In order to evaluate these active substances, we first needed to determine the level of efficacy that would constitute a ‘meaningful’ result i.e. one which could be considered sufficient to translate into a tangible real-world effect. Based on discussions with leading laboratories, including IMSL and Virology Research Services, we concluded that the ISO21702 requirement of 90% reduction would only be useful if it was achieved within 2 hours, rather than the 24 hours specified by ISO21702. Indeed, the value of a 24 hour antiviral test, both in terms of consumer perception and actual benefit, is questionable.
For this reason, our criteria for the ISO21702 testing are…

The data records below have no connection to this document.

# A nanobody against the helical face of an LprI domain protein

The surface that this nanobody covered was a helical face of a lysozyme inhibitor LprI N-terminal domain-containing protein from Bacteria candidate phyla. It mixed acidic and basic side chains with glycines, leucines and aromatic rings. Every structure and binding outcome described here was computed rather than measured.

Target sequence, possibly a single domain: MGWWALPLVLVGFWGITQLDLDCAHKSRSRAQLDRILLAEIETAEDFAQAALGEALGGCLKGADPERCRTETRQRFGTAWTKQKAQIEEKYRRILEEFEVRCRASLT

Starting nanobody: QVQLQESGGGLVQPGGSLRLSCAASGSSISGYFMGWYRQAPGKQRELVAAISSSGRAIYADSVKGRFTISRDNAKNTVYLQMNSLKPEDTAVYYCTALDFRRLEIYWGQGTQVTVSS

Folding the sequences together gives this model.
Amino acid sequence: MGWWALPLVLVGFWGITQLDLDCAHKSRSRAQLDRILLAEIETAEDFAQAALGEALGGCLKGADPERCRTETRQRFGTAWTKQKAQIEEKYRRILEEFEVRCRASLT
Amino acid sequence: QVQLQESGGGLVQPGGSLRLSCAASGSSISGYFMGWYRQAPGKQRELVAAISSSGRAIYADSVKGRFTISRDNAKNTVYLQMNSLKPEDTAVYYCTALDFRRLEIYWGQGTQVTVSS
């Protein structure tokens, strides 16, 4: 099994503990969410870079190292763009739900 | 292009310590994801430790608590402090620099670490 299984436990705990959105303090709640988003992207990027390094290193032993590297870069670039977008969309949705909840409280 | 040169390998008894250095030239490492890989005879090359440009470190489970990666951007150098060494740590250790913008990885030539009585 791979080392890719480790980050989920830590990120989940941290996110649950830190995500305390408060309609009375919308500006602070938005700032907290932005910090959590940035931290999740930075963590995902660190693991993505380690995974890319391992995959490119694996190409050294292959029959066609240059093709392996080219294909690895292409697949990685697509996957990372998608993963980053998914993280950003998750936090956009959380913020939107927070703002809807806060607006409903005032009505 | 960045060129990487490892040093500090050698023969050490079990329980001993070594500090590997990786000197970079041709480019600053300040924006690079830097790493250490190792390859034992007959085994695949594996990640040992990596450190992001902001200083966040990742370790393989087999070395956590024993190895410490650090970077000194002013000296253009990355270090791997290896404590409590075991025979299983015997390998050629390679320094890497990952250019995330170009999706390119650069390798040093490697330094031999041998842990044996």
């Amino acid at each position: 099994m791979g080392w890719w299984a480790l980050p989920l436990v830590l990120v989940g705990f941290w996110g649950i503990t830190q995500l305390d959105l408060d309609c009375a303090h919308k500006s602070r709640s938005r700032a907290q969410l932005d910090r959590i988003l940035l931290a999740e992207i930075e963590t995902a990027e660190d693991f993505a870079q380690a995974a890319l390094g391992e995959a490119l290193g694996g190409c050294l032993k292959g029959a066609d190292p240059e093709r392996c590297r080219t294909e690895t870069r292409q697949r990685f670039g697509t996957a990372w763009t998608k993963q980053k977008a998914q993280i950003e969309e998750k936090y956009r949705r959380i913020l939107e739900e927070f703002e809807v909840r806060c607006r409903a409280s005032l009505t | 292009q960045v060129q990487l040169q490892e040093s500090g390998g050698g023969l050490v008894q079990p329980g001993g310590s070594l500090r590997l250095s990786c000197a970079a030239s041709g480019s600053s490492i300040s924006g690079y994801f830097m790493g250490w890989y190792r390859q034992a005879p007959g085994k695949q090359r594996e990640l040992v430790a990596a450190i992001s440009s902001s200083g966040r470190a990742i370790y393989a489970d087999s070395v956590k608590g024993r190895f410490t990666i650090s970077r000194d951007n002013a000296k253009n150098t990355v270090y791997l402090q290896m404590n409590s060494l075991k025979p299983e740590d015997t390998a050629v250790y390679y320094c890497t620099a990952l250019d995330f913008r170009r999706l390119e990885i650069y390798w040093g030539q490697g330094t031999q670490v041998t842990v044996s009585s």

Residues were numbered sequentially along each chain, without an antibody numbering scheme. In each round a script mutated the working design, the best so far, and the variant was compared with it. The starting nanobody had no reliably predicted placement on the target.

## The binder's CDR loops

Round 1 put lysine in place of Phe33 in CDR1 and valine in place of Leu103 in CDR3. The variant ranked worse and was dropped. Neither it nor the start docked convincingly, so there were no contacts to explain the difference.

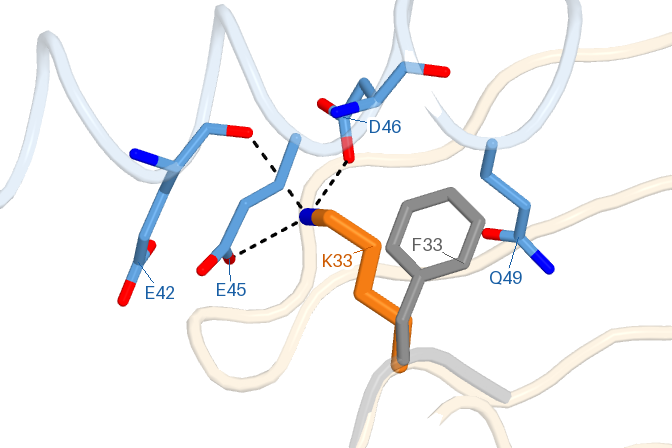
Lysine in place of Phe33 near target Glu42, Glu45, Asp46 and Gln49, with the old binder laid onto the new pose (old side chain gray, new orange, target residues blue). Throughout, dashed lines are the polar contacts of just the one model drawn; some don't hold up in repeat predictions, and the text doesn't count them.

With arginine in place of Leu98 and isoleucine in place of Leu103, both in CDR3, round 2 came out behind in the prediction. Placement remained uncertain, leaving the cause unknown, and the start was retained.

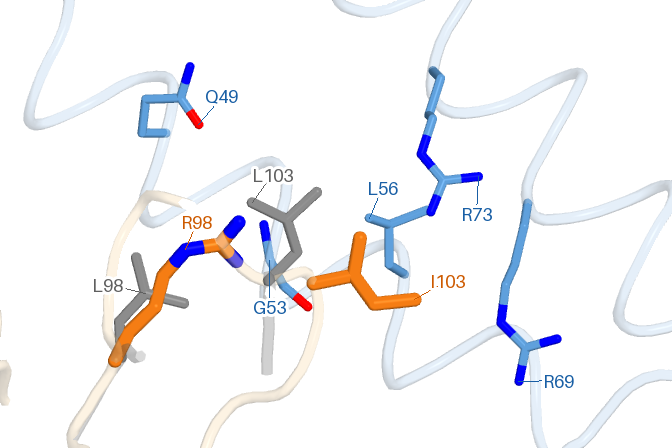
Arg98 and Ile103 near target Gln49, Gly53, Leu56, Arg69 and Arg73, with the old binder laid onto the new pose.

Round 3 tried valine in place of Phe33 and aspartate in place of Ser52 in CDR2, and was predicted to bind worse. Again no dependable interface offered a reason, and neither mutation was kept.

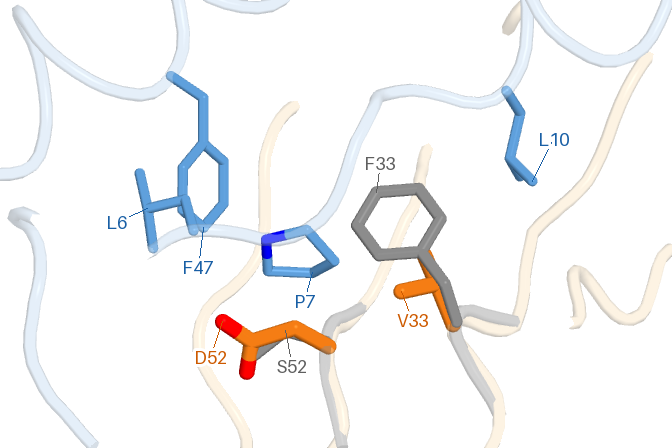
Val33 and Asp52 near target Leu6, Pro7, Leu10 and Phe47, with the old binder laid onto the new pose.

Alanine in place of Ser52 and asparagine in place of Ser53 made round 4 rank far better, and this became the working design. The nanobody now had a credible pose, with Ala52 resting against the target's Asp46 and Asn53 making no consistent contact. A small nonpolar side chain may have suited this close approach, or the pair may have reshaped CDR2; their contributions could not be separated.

Minimum: 90% reduction within 2 hours
Desirable: 99% reduction within 2 hours
Optimum: >99.9% reduction within 2 hours
The independent tests we have commissioned to date have demonstrated that it is extremely difficult to achieve meaningful antiviral performance in moulded or extruded polymers at an economically viable level of active substance. For example, even when used at 5% by weight in polypropylene, the most commonly used active substances (silver phosphate glass, silver zinc zeolite or zinc pyrithione) were unable to achieve a reduction of more than 80% of Human coronavirus within 2 hours, which we believe to be inadequate. It is worth noting that these levels would increase the cost of the moulded material by a factor of 5-10 times, dependent on the active.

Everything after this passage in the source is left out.